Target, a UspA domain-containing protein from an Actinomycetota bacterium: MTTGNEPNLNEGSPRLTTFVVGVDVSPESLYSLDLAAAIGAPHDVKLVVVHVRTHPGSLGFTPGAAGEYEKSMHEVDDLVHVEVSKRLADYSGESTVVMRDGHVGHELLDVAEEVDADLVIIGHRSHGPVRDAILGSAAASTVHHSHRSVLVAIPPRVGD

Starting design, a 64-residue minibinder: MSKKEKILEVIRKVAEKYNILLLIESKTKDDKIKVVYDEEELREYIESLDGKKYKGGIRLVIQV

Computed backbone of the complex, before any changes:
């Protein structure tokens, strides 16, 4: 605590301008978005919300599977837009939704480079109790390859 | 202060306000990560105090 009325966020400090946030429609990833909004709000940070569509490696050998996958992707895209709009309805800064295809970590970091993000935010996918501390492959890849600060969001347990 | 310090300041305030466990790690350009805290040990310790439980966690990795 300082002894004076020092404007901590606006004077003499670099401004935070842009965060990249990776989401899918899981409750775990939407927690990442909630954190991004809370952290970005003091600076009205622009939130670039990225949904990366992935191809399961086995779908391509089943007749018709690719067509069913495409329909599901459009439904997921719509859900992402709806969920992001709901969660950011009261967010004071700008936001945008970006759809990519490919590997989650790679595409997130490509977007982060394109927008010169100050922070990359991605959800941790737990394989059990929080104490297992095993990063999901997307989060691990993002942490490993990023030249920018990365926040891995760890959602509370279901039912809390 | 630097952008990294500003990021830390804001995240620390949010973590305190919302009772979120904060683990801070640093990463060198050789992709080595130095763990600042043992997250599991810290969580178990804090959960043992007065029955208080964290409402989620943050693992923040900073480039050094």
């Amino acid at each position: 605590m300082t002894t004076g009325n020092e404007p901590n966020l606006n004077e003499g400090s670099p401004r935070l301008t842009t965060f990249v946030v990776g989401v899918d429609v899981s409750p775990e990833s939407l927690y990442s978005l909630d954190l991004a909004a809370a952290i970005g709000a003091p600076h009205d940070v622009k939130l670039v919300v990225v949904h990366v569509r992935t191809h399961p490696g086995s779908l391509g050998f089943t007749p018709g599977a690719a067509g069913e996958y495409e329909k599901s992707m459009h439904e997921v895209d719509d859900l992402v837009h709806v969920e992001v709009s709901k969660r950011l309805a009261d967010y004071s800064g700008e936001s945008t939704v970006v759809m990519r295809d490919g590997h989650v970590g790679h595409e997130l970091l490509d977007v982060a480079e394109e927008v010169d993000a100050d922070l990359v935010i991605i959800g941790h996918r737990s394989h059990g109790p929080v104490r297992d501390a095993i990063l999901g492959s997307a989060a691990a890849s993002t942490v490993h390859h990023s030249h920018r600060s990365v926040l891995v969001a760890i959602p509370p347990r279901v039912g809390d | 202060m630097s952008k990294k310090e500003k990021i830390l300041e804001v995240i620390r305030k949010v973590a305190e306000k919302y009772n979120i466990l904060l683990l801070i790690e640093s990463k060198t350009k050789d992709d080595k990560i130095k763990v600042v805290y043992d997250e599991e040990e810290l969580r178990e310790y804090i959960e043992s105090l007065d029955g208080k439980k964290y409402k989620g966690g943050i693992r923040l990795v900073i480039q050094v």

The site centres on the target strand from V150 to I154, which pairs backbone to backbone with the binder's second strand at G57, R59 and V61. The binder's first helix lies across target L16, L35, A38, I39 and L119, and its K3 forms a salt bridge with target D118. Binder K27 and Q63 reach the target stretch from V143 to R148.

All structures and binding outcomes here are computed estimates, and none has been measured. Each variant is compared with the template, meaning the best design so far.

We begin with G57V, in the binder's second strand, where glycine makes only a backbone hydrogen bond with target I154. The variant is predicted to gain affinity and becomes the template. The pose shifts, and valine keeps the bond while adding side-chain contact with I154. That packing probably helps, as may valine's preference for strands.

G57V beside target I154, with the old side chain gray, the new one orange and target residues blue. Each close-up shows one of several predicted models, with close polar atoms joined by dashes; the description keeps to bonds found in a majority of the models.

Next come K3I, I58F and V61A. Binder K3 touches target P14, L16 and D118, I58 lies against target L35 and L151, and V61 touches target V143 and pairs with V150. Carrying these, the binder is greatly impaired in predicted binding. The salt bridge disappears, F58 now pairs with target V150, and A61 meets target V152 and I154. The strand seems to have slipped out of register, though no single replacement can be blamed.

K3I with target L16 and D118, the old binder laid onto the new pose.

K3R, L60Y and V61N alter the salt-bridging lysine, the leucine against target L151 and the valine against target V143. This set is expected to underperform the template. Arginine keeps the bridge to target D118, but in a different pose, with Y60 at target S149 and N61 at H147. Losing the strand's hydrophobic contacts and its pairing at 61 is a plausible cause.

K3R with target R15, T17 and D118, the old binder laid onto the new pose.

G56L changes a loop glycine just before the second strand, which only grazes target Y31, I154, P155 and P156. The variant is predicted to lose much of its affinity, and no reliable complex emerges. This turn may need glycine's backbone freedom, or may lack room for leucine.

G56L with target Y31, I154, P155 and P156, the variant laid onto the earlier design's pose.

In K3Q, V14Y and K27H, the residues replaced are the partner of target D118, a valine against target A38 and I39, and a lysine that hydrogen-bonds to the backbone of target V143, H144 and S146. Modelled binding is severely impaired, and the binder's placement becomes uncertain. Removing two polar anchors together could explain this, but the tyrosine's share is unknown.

+++

### TASK TO COMPLETE
From the first line to the last, set down every record exactly as written above.

### SOLUTION
Target, a UspA domain-containing protein from an Actinomycetota bacterium: MTTGNEPNLNEGSPRLTTFVVGVDVSPESLYSLDLAAAIGAPHDVKLVVVHVRTHPGSLGFTPGAAGEYEKSMHEVDDLVHVEVSKRLADYSGESTVVMRDGHVGHELLDVAEEVDADLVIIGHRSHGPVRDAILGSAAASTVHHSHRSVLVAIPPRVGD

Starting design, a 64-residue minibinder: MSKKEKILEVIRKVAEKYNILLLIESKTKDDKIKVVYDEEELREYIESLDGKKYKGGIRLVIQV

Computed backbone of the complex, before any changes:
């Protein structure tokens, strides 16, 4: 605590301008978005919300599977837009939704480079109790390859 | 202060306000990560105090 009325966020400090946030429609990833909004709000940070569509490696050998996958992707895209709009309805800064295809970590970091993000935010996918501390492959890849600060969001347990 | 310090300041305030466990790690350009805290040990310790439980966690990795 300082002894004076020092404007901590606006004077003499670099401004935070842009965060990249990776989401899918899981409750775990939407927690990442909630954190991004809370952290970005003091600076009205622009939130670039990225949904990366992935191809399961086995779908391509089943007749018709690719067509069913495409329909599901459009439904997921719509859900992402709806969920992001709901969660950011009261967010004071700008936001945008970006759809990519490919590997989650790679595409997130490509977007982060394109927008010169100050922070990359991605959800941790737990394989059990929080104490297992095993990063999901997307989060691990993002942490490993990023030249920018990365926040891995760890959602509370279901039912809390 | 630097952008990294500003990021830390804001995240620390949010973590305190919302009772979120904060683990801070640093990463060198050789992709080595130095763990600042043992997250599991810290969580178990804090959960043992007065029955208080964290409402989620943050693992923040900073480039050094």
């Amino acid at each position: 605590m300082t002894t004076g009325n020092e404007p901590n966020l606006n004077e003499g400090s670099p401004r935070l301008t842009t965060f990249v946030v990776g989401v899918d429609v899981s409750p775990e990833s939407l927690y990442s978005l909630d954190l991004a909004a809370a952290i970005g709000a003091p600076h009205d940070v622009k939130l670039v919300v990225v949904h990366v569509r992935t191809h399961p490696g086995s779908l391509g050998f089943t007749p018709g599977a690719a067509g069913e996958y495409e329909k599901s992707m459009h439904e997921v895209d719509d859900l992402v837009h709806v969920e992001v709009s709901k969660r950011l309805a009261d967010y004071s800064g700008e936001s945008t939704v970006v759809m990519r295809d490919g590997h989650v970590g790679h595409e997130l970091l490509d977007v982060a480079e394109e927008v010169d993000a100050d922070l990359v935010i991605i959800g941790h996918r737990s394989h059990g109790p929080v104490r297992d501390a095993i990063l999901g492959s997307a989060a691990a890849s993002t942490v490993h390859h990023s030249h920018r600060s990365v926040l891995v969001a760890i959602p509370p347990r279901v039912g809390d | 202060m630097s952008k990294k310090e500003k990021i830390l300041e804001v995240i620390r305030k949010v973590a305190e306000k919302y009772n979120i466990l904060l683990l801070i790690e640093s990463k060198t350009k050789d992709d080595k990560i130095k763990v600042v805290y043992d997250e599991e040990e810290l969580r178990e310790y804090i959960e043992s105090l007065d029955g208080k439980k964290y409402k989620g966690g943050i693992r923040l990795v900073i480039q050094v």

The site centres on the target strand from V150 to I154, which pairs backbone to backbone with the binder's second strand at G57, R59 and V61. The binder's first helix lies across target L16, L35, A38, I39 and L119, and its K3 forms a salt bridge with target D118. Binder K27 and Q63 reach the target stretch from V143 to R148.

All structures and binding outcomes here are computed estimates, and none has been measured. Each variant is compared with the template, meaning the best design so far.

We begin with G57V, in the binder's second strand, where glycine makes only a backbone hydrogen bond with target I154. The variant is predicted to gain affinity and becomes the template. The pose shifts, and valine keeps the bond while adding side-chain contact with I154. That packing probably helps, as may valine's preference for strands.

G57V beside target I154, with the old side chain gray, the new one orange and target residues blue. Each close-up shows one of several predicted models, with close polar atoms joined by dashes; the description keeps to bonds found in a majority of the models.

Next come K3I, I58F and V61A. Binder K3 touches target P14, L16 and D118, I58 lies against target L35 and L151, and V61 touches target V143 and pairs with V150. Carrying these, the binder is greatly impaired in predicted binding. The salt bridge disappears, F58 now pairs with target V150, and A61 meets target V152 and I154. The strand seems to have slipped out of register, though no single replacement can be blamed.

K3I with target L16 and D118, the old binder laid onto the new pose.

K3R, L60Y and V61N alter the salt-bridging lysine, the leucine against target L151 and the valine against target V143. This set is expected to underperform the template. Arginine keeps the bridge to target D118, but in a different pose, with Y60 at target S149 and N61 at H147. Losing the strand's hydrophobic contacts and its pairing at 61 is a plausible cause.

K3R with target R15, T17 and D118, the old binder laid onto the new pose.

G56L changes a loop glycine just before the second strand, which only grazes target Y31, I154, P155 and P156. The variant is predicted to lose much of its affinity, and no reliable complex emerges. This turn may need glycine's backbone freedom, or may lack room for leucine.

G56L with target Y31, I154, P155 and P156, the variant laid onto the earlier design's pose.

In K3Q, V14Y and K27H, the residues replaced are the partner of target D118, a valine against target A38 and I39, and a lysine that hydrogen-bonds to the backbone of target V143, H144 and S146. Modelled binding is severely impaired, and the binder's placement becomes uncertain. Removing two polar anchors together could explain this, but the tyrosine's share is unknown.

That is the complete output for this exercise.